The agreement was for a built-to-suit home but the seller rejected almost all the changes requests. It took them 2 weeks to reply his changes request and that prolonged the process. Then, it took the seller another 2 weeks to send a cancellation form. At the end, the seller refused to refund the $5K earnest money and their reason is my friend was holding up the house for more than a month. Well, they haven’t even started the construction yet. He did not have a realtor to represent him and he lived out-of-state. He feels that the seller took advantage of his situation and intentionally failed to disclose all of his rights.
Can he argue that the $5K should be considered as ‘first’ earnest money, not ‘second’ earnest money?
And has anyone heard of ‘3 day right to cancel a purchase’? Does it apply to this situation? The seller did not inform him his rights at all, regarding to the earnest money. Should he have known that he could cancel within 3 days, he would have pushed the seller to respond to his change requests and possibly requested a cancellation within 3 days and got his $5K refunded.
He signed the papers. Did he read them and fully understand them ?
Tell him to read the papers and if he doesn't understand them to go see an RE attorney.
After the fact is a little late as you should understand this BEFORE signing on the dotted line.
Texas does not have a "right to cancel" when it comes to real estate purchases. You only have that on a refinance.
It looks like the builder wrote the contract the way he did on purpose which is to show that the first earnest money is $0 and the second is $5k. However, if the amount is $0, I would argue that there was then no earnest given, and the $5k would be a first deposit.
However, I am not an attorney, and most people on here aren't, hence we cannot give legal advise, only opinions. Your friend needs more than an opinion.

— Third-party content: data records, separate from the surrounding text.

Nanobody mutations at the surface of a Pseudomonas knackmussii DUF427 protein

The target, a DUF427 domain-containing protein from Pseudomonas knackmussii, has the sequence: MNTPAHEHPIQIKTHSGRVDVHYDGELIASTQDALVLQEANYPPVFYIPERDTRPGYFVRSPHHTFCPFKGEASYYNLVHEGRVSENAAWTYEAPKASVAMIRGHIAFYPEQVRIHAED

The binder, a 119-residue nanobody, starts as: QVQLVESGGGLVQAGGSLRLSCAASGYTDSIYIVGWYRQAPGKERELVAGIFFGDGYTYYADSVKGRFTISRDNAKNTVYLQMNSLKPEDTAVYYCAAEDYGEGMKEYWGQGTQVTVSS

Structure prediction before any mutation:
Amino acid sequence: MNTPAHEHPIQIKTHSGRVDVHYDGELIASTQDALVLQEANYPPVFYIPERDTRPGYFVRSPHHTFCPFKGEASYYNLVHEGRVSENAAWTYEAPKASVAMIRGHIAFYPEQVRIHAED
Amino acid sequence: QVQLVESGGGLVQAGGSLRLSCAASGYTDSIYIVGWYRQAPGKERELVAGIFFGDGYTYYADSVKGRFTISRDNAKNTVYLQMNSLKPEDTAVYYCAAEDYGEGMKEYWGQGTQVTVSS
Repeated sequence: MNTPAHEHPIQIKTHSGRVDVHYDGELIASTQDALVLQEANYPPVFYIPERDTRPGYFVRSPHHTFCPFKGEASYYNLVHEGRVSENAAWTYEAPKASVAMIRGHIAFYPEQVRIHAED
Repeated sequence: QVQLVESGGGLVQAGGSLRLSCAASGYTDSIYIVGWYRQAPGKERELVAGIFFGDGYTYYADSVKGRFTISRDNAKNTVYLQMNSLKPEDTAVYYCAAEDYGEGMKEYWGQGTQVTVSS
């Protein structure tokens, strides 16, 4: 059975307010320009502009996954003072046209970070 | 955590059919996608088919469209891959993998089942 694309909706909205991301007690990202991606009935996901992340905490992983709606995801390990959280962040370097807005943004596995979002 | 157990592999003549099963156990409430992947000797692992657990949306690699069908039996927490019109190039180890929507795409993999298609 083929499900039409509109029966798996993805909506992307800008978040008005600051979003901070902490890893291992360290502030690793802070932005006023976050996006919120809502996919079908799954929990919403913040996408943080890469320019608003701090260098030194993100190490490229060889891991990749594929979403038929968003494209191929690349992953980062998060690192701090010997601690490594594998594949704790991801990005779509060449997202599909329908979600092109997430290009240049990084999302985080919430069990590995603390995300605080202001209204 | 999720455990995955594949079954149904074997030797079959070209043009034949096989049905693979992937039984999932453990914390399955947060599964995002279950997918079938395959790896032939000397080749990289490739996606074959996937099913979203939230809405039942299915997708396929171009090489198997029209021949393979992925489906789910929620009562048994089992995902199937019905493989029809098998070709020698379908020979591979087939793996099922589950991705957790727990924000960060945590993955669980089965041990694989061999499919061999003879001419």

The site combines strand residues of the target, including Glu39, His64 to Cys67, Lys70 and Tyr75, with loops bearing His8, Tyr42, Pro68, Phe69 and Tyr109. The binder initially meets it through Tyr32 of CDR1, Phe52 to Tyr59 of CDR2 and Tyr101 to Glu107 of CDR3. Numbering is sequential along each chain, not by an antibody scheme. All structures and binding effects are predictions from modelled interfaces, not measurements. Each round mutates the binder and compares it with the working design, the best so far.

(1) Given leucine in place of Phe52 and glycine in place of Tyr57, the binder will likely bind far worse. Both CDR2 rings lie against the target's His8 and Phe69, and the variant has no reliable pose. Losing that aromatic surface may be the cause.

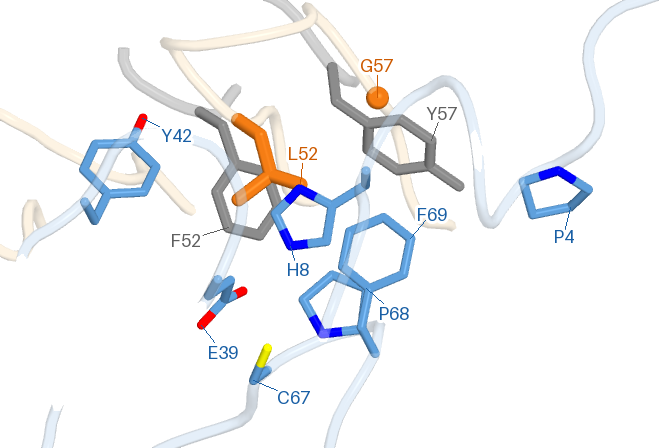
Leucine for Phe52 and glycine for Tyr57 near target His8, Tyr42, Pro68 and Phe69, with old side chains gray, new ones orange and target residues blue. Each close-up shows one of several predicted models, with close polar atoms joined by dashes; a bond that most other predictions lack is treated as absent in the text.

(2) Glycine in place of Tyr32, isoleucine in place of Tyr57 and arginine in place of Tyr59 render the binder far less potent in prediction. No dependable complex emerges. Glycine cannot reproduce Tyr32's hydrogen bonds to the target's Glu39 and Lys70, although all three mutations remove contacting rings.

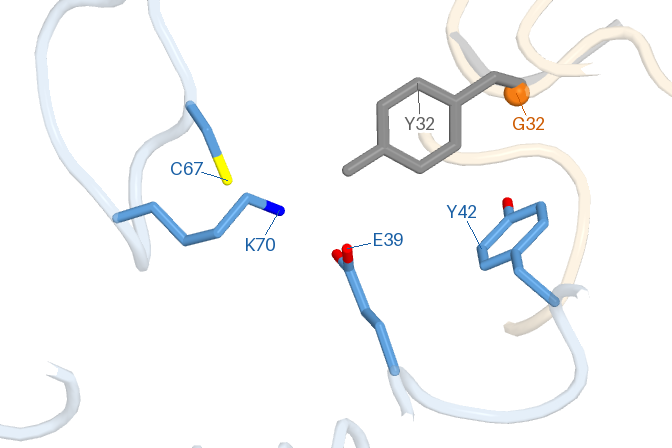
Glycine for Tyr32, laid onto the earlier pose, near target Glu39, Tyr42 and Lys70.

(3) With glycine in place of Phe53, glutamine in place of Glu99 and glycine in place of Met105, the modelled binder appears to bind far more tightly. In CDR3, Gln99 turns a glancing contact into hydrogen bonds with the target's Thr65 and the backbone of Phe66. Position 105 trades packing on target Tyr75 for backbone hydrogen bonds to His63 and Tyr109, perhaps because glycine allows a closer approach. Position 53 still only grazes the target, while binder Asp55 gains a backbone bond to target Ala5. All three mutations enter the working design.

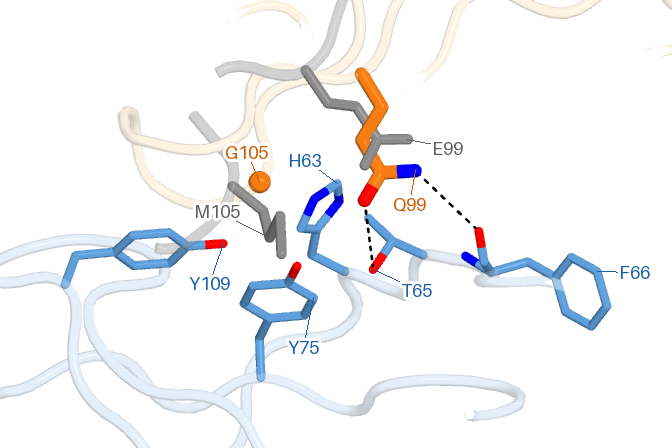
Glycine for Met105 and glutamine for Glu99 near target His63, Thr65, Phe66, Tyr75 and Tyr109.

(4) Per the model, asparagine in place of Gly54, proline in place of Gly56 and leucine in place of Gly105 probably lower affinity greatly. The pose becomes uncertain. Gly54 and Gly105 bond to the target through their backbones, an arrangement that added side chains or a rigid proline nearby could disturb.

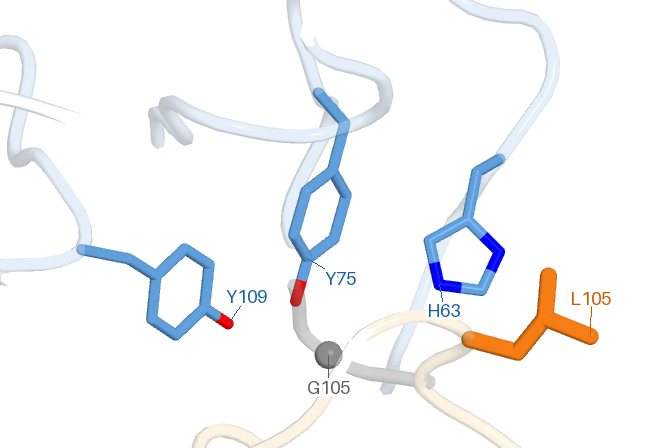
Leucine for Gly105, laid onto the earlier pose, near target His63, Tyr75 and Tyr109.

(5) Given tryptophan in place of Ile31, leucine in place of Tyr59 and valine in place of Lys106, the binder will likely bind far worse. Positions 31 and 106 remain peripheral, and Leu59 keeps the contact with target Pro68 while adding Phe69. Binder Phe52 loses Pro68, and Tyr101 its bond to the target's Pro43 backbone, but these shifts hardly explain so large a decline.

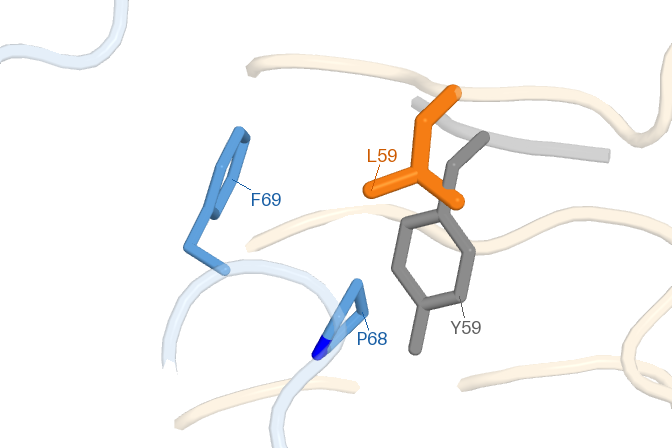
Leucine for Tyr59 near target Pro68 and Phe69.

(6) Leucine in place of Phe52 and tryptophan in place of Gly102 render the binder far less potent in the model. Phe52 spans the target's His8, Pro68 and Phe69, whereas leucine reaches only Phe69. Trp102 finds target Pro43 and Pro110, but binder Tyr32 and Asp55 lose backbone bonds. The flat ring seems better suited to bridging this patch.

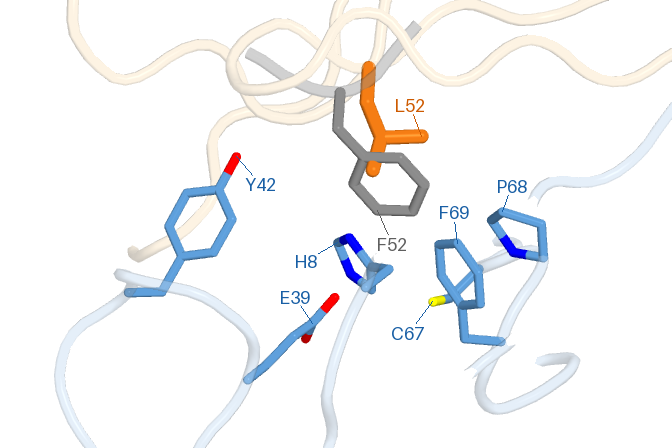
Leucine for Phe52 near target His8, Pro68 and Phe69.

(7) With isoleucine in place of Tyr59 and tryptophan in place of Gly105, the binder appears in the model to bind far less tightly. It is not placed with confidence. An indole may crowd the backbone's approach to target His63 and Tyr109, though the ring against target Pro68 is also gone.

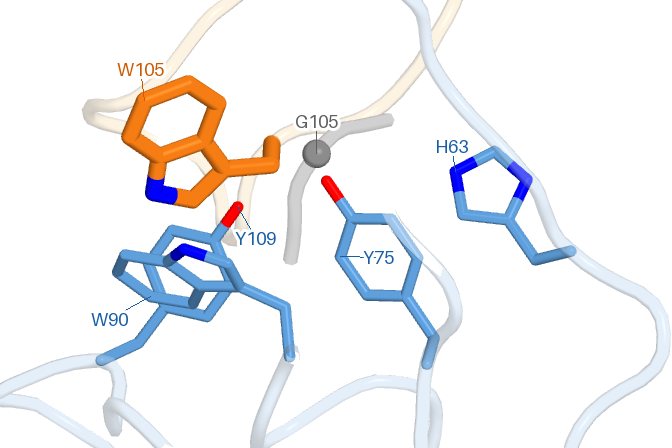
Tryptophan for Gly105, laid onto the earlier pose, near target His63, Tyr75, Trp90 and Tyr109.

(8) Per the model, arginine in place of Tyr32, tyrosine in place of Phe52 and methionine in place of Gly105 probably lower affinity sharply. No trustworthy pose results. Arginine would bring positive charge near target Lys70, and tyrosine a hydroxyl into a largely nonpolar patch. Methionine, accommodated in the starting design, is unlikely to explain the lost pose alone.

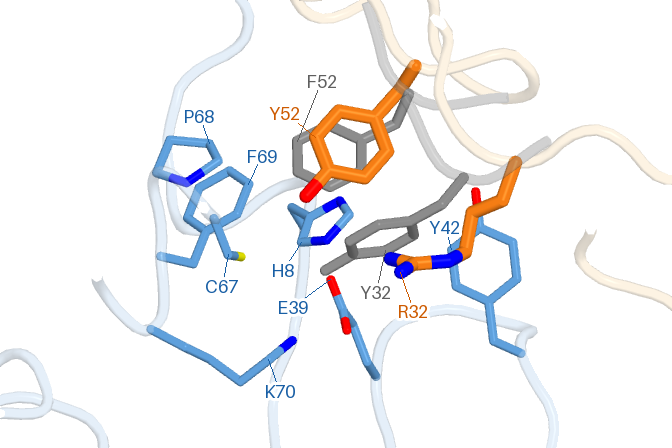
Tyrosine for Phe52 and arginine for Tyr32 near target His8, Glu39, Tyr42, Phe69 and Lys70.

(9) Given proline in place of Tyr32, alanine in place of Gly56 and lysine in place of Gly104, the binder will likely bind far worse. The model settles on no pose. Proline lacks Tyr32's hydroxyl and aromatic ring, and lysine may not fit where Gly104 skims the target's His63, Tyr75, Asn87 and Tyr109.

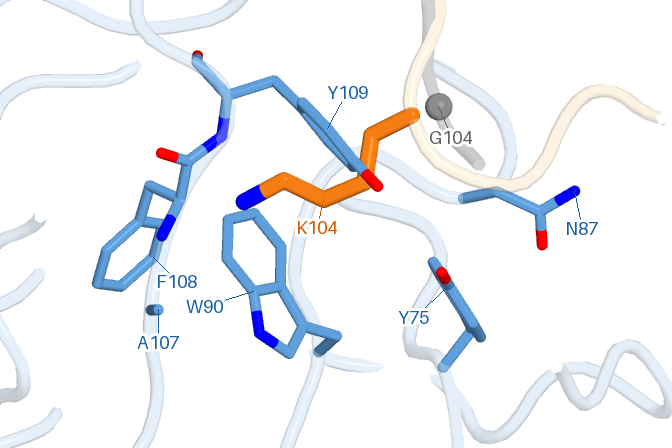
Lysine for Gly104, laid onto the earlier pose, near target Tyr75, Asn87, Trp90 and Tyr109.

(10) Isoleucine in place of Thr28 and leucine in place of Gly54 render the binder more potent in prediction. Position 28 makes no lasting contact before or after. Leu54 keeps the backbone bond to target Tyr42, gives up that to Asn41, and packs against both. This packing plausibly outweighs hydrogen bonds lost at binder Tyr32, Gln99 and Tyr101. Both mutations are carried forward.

He cancelled it 2 years ago and has been tracing that earnest money. He complaint to the Texas Residential Construction Commission but did not get anywhere. So, now he is trying to use the 'right to cancel' to argue.
The TRCC is about construction issues with the house itself, not about contract issues. But as I said above, you only have the right to cancel on a refinance, not a purchase.
The buyer is responsible for the consequences of reading or not reading his own paperwork.